With most households in New Zealand having a mortgage (or an overdraft, hire purchase or credit card), Kiwis tend to take a keen interest in interest rates.

Recent weeks have seen some exciting drops in borrowing rates, with more reductions predicted to follow in 2009.

If you haven’t already discovered it, check out www.interest.co.nz, the website that shows the interest rates for all New Zealand lenders, updated hourly. The website has displayed some impressive reductions recently, with variable mortgage rates falling to between 7.20% – 8.20% from the main trading banks, and the 1 year fixed rate currently down as low as 6.49%.

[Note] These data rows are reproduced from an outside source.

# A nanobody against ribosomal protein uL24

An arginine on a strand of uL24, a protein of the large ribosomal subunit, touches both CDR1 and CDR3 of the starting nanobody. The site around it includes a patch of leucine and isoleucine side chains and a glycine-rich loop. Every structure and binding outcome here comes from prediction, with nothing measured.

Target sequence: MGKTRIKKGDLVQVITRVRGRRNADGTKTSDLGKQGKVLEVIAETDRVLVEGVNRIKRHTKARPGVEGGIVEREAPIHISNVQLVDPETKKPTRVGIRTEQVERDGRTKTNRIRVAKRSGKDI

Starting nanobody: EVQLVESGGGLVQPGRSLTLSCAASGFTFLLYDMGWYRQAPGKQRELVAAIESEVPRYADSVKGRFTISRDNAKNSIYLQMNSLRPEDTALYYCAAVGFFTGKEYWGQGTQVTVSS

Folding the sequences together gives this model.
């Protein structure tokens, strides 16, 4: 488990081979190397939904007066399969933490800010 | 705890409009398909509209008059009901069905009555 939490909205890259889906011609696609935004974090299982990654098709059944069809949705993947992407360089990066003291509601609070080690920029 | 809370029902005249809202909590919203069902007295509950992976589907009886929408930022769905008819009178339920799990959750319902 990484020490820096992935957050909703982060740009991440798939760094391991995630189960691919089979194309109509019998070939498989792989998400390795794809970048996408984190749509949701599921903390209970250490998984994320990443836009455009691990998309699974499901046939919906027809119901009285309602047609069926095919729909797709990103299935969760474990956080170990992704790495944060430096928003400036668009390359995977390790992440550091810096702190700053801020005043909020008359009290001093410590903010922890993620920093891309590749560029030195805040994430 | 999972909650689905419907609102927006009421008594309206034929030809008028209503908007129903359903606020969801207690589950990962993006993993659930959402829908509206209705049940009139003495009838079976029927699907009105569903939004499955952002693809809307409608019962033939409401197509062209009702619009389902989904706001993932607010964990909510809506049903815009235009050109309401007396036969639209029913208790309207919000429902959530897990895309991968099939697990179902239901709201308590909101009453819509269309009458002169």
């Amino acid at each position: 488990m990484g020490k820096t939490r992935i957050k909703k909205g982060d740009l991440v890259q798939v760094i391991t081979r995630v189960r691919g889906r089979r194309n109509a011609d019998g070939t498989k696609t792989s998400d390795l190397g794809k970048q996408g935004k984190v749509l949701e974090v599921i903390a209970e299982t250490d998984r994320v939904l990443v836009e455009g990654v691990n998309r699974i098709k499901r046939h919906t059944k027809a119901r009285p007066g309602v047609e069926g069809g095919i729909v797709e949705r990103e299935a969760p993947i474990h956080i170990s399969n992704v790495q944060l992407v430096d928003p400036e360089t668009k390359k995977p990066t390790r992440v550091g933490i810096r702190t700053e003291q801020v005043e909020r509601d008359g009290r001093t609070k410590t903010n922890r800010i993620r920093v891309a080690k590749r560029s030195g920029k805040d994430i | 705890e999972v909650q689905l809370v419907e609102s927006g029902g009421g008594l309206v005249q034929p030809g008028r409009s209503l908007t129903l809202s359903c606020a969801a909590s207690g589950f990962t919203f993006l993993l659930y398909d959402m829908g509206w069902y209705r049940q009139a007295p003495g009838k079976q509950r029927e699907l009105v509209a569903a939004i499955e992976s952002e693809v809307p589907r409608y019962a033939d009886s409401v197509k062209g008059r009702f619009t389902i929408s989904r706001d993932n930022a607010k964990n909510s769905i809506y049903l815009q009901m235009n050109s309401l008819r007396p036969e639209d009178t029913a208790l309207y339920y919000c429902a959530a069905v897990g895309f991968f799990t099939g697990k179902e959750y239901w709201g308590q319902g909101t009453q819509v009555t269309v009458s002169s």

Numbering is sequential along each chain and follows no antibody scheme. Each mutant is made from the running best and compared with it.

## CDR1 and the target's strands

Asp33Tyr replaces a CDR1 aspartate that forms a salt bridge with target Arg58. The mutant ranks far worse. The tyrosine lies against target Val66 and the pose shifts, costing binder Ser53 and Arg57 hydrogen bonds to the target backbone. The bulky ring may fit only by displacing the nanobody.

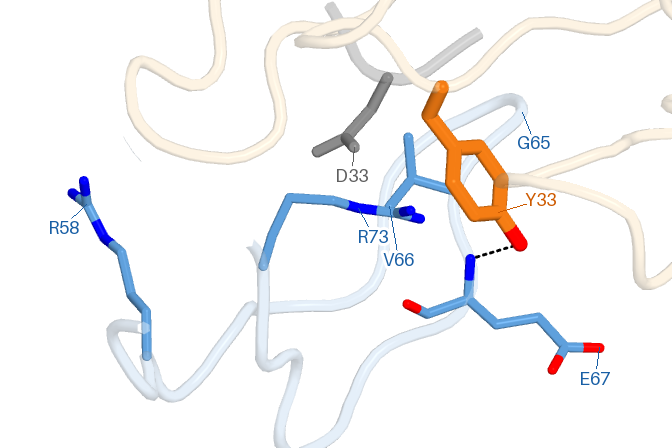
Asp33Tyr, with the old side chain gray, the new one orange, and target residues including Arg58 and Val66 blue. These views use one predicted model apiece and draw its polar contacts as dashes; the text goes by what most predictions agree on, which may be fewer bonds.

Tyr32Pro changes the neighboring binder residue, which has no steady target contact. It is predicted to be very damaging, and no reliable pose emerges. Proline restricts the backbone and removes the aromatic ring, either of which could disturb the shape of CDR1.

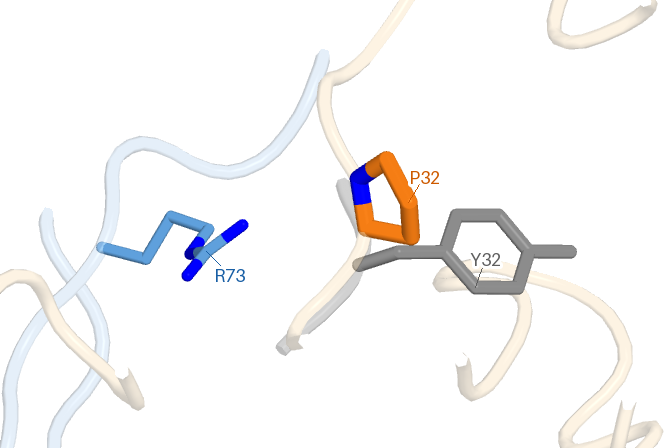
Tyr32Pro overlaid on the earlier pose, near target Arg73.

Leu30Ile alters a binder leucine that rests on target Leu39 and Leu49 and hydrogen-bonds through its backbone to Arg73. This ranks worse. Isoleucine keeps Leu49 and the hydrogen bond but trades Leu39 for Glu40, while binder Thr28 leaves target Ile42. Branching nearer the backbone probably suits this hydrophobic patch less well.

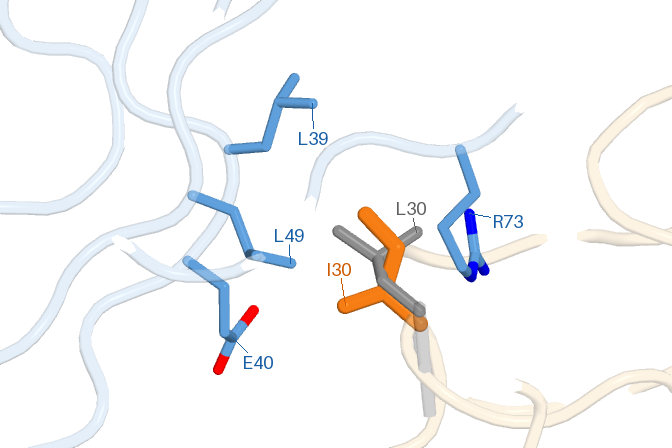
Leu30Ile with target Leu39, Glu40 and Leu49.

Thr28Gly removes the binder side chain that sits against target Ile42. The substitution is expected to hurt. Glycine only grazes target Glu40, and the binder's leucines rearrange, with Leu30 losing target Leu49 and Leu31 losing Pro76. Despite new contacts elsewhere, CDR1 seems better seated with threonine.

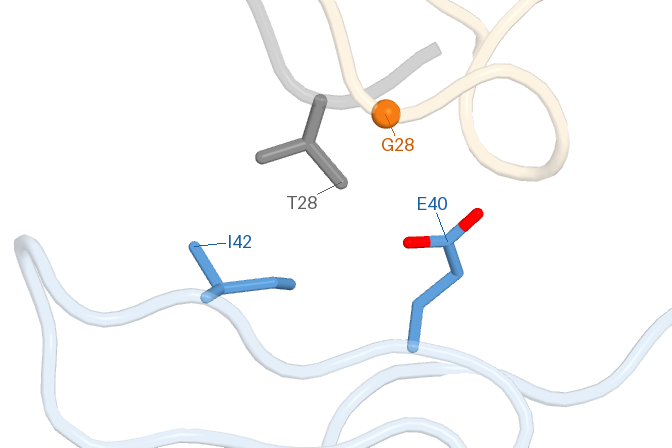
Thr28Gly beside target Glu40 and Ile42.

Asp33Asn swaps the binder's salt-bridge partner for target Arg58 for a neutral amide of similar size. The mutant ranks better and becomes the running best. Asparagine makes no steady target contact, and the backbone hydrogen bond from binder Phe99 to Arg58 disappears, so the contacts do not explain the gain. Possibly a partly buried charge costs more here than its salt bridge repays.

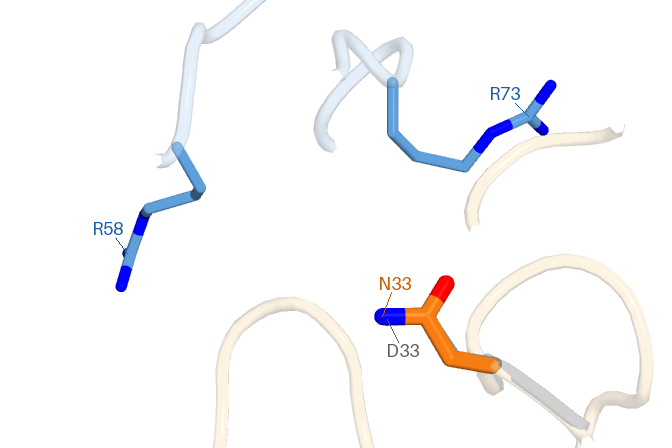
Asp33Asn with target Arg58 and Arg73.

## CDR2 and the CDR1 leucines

So what action should you take?

• If you have yet to buy a house / borrow money, then you should consider delaying for a few months more. Some economists predict that fixed mortgage rates may be as low as 5.0% by April 2009.

• If you are on a variable rate mortgage, then consider taking a fixed term for 6 months, and then re-fixing at reduced rates in June.

• If you are already on a fixed rate mortgage, find out from your bank what the penalty would be to break the fixed term and enter into a new contract. Depending on the length of the loan and the interest rate you are paying, you may be able to save some money on your borrowings.

All current and potential home loan borrowers should be watching interest rates very carefully at the moment; there are some strong competitive pressures at play, with both Kiwibank and TSB Bank offering cheap rates in order to attract new customers. Kiwibank is also offering a “free refinancing” package (conditions apply), which is well worth considering.

So why have interest rates been falling?

• Reduced demand for borrowings has meant the price of money (i.e. interest rates) is falling;

• The banks are competing to attract a shrinking pool of borrowers, so they are sharpening their pencils and offering cheaper rates to “buy” customers;

• The Reserve Bank has reduced the “offical cash rate” in order to stimulate borrowing and expenditure (i.e. spending) in the face of global recession, and is publicly putting pressure on banks to pass these interest rate reductions on to their customers.
It’s important to realise that the world of banking has changed – people no longer stay with one bank for life – they are now able to shop around for the best deal. So don’t just accept the interest rate offered by your bank; check out www.interest.co.nz and save yourself many thousands of dollars over the life of your mortgage.